Jean-Marie Elizabeth M, Cho Jonathan J, Trevino Jose G
Department of Surgery, University of Florida Health Sciences Center.
Department of Anatomy and Cell Biology, College of Medicine, University of Florida, Gainesville, FL, United States.
Medicine (Baltimore). 2020 May 29;99(22):e19731. doi: 10.1097/MD.0000000000019731.
Hemolytic uremic syndrome (HUS) is a thrombotic microangiopathy defined by the sudden onset of hemolytic anemia, thrombocytopenia, and acute kidney injury (AKI). HUS is categorized as either typical, caused by Shiga toxin-producing Escherichia coli infection, or atypical HUS (aHUS), usually complement mediated or secondary to systemic disease.

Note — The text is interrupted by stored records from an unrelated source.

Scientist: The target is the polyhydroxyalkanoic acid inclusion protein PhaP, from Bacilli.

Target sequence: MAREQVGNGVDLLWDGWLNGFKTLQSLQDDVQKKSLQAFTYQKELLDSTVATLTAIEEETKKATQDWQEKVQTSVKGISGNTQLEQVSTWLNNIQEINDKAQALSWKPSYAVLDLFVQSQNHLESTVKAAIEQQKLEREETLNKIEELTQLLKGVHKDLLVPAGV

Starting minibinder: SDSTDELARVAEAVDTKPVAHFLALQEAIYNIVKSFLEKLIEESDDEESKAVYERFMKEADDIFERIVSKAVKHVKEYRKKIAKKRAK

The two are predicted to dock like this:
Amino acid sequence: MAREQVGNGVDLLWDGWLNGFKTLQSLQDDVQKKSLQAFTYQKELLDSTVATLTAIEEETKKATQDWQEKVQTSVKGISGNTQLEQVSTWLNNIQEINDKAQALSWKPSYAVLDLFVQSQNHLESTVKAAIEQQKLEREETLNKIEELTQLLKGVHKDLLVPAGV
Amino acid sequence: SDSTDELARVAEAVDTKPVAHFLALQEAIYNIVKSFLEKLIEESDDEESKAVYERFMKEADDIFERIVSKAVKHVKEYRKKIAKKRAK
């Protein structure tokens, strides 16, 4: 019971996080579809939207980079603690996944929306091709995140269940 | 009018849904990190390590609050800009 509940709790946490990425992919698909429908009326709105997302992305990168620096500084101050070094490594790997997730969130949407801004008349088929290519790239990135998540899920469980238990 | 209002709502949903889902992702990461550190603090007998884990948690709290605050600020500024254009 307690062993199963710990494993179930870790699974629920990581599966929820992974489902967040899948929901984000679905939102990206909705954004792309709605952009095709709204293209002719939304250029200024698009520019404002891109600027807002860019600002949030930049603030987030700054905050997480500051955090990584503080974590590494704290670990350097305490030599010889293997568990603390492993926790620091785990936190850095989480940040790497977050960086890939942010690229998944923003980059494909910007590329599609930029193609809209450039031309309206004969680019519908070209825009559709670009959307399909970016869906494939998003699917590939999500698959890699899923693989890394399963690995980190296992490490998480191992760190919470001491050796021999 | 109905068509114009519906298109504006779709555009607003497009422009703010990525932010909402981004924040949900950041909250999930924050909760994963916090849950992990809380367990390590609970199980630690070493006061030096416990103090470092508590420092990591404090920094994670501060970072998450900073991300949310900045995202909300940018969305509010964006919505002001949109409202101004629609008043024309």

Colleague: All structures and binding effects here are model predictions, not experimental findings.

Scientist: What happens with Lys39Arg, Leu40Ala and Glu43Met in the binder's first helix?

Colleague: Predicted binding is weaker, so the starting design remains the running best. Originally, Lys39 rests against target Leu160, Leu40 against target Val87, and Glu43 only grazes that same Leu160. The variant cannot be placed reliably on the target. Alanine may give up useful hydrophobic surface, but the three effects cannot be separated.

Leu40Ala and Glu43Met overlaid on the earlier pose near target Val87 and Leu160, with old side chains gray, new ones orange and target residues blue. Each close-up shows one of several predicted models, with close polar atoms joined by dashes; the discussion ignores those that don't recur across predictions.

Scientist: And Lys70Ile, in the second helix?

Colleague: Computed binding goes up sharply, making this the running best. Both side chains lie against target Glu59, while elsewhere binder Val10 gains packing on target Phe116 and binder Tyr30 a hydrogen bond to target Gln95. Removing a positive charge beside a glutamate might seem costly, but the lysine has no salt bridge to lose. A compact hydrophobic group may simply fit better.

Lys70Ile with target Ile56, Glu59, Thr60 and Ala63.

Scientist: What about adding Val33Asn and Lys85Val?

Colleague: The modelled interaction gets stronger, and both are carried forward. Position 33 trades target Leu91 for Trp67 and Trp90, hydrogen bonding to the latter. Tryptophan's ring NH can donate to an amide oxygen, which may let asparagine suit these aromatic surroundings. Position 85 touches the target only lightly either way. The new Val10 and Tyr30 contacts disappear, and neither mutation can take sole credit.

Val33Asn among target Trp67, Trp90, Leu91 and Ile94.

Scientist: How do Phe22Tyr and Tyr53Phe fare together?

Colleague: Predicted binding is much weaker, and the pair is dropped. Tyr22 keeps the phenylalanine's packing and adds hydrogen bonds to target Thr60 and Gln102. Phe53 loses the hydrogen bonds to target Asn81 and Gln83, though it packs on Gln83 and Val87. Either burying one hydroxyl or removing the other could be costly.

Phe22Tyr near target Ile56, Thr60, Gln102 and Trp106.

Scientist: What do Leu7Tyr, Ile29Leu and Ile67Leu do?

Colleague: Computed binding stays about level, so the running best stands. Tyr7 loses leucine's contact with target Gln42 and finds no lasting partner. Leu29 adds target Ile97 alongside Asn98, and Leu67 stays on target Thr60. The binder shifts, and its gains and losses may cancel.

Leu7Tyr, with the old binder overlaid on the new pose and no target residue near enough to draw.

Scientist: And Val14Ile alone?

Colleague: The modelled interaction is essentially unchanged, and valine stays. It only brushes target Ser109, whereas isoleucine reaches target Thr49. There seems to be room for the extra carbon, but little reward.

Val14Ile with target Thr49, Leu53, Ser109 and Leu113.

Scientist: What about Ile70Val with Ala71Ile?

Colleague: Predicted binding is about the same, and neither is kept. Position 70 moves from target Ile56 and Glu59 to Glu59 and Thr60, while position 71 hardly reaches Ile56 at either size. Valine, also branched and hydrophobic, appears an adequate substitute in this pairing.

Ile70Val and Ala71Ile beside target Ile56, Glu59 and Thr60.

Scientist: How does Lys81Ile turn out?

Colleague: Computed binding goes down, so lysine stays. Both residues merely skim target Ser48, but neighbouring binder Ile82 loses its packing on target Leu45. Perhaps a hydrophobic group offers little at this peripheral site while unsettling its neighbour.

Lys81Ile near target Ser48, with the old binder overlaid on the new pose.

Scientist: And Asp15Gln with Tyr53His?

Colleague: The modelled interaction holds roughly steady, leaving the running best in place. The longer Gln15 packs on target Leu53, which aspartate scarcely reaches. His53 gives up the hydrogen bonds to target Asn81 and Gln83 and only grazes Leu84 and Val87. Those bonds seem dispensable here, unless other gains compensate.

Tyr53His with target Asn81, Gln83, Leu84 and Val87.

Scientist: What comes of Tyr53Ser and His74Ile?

We describe a rare case of aHUS in an adult male patient with recurrent acute pancreatitis.
A 32-year-old Caucasian male presented to our institution for his third episode of alcohol-induced pancreatitis. He presented with abdominal pain, elevated lipase and pancreatic inflammation on computed tomography consistent with acute pancreatitis. While admitted, he developed sudden onset severe thrombocytopenia, AKI and hemolytic anemia.
DIAGNOSIS, THERAPEUTIC INTERVENTIONS, OUTCOMES: Peripheral blood smear, haptoglobin and hemoglobin level confirmed microangiopathic hemolytic anemia. Worsening anemia, thrombocytopenia and AKI were consistent with the diagnosis of aHUS. The patient's pancreatitis resolved with supportive measures, but resolution of significant thrombocytopenia and AKI was not achieved until administration of eculizumab, a complement inhibiting therapy. Eculizumab therapy provided dramatic improvement in this patient, with platelet count increasing from a low of 11,000 to >100,000 within 48 hours of therapy. Creatinine and hemoglobin levels returned to baseline within 3 weeks.
Recurrent pancreatitis is suggested as the etiology of atypical HUS in this patient and this condition should be recognized and treated in a timely manner for optimal clinical outcomes.
溶血尿毒综合征(HUS)是一种血栓性微血管病,其特征为溶血性贫血、血小板减少和急性肾损伤(AKI)突然发作。HUS分为典型型,由产志贺毒素大肠杆菌感染引起,或非典型HUS(aHUS),通常由补体介导或继发于全身性疾病。我们描述了一例成年男性患者罕见的aHUS病例,该患者患有复发性急性胰腺炎。
一名32岁的白种男性因酒精性胰腺炎第三次发作前来我院就诊。他表现为腹痛、脂肪酶升高以及计算机断层扫描显示的胰腺炎症,符合急性胰腺炎表现。住院期间,他突然出现严重血小板减少、AKI和溶血性贫血。
诊断、治疗干预及结果:外周血涂片、触珠蛋白和血红蛋白水平证实为微血管病性溶血性贫血。贫血、血小板减少和AKI的加重与aHUS的诊断相符。患者的胰腺炎通过支持治疗得以缓解,但直到给予依库珠单抗(一种补体抑制疗法)后,严重血小板减少和AKI才得到缓解。依库珠单抗治疗使该患者病情显著改善,治疗后48小时内血小板计数从低至11,000升至>100,000。肌酐和血红蛋白水平在3周内恢复至基线。
复发性胰腺炎被认为是该患者非典型HUS的病因,应及时识别并治疗这种情况以获得最佳临床结果。